Dataset records:

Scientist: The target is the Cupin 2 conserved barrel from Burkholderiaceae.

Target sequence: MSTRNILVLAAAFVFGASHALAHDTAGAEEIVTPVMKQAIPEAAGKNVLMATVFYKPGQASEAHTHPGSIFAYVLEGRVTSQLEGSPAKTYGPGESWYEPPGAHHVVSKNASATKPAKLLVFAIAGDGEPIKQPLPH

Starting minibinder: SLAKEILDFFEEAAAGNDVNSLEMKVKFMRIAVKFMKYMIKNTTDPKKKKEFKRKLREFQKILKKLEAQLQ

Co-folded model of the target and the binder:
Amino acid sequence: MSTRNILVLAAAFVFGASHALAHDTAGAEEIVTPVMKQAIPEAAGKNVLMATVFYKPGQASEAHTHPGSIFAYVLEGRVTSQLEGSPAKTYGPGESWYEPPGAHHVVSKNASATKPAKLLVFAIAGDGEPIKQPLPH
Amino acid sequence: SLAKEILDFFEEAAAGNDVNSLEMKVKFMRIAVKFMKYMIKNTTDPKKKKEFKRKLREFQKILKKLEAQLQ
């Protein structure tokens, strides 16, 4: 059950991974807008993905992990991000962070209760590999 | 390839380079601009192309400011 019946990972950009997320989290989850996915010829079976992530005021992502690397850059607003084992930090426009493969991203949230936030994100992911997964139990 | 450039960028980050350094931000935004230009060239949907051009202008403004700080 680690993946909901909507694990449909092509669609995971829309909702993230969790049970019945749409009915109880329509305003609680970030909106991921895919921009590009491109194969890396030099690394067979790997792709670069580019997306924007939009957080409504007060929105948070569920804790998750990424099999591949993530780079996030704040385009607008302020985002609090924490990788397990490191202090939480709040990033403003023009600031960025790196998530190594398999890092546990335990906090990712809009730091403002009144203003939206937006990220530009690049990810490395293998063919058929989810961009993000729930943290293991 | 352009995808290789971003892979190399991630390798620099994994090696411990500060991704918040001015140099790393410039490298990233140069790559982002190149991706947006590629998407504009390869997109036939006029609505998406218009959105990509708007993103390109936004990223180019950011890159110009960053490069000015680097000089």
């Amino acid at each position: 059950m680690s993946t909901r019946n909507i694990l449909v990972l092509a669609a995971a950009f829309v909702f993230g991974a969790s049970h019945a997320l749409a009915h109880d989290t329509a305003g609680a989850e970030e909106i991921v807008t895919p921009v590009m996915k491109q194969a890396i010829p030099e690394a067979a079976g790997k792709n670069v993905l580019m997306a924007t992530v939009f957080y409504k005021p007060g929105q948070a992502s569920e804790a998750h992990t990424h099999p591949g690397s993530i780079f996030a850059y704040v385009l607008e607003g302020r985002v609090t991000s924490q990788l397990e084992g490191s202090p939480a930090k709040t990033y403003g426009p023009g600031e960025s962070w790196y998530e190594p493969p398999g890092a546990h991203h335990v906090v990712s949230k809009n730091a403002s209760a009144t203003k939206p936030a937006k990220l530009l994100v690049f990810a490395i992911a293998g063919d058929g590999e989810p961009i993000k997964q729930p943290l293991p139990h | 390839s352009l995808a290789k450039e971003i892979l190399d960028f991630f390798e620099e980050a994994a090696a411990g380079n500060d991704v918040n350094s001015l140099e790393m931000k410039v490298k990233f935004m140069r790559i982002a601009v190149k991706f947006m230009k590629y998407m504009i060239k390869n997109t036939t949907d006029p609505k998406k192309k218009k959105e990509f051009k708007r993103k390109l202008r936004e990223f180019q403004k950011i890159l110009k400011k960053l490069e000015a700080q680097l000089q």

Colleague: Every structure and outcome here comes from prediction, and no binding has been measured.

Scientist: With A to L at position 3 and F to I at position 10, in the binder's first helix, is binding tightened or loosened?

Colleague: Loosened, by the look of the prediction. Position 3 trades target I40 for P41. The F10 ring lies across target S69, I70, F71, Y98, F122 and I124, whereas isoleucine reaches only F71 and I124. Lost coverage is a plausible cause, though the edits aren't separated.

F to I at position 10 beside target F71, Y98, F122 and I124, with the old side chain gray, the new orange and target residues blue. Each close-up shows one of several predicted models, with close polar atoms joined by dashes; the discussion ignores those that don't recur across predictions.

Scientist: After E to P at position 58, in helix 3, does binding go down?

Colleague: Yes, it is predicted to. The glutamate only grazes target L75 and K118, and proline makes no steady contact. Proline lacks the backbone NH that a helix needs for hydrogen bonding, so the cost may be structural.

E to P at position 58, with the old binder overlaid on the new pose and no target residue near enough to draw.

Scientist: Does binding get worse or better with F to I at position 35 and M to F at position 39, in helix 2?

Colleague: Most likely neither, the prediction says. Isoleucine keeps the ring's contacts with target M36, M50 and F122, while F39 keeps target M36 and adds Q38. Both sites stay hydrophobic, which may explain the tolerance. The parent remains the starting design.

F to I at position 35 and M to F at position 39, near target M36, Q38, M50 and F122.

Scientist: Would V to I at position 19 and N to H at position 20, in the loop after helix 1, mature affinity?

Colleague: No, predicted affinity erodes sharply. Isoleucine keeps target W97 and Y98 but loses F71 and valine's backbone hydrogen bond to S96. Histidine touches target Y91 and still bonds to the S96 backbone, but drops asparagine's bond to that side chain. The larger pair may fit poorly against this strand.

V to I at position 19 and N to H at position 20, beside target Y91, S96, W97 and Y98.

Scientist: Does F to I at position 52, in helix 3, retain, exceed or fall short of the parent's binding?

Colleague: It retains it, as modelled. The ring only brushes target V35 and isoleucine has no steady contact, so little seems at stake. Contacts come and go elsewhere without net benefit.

Required action: Look through the entries above and list every line containing "across".

Solution to the exercise:
Colleague: Loosened, by the look of the prediction. Position 3 trades target I40 for P41. The F10 ring lies across target S69, I70, F71, Y98, F122 and I124, whereas isoleucine reaches only F71 and I124. Lost coverage is a plausible cause, though the edits aren't separated.
F to I at position 10 beside target F71, Y98, F122 and I124, with the old side chain gray, the new orange and target residues blue. Each close-up shows one of several predicted models, with close polar atoms joined by dashes; the discussion ignores those that don't recur across predictions.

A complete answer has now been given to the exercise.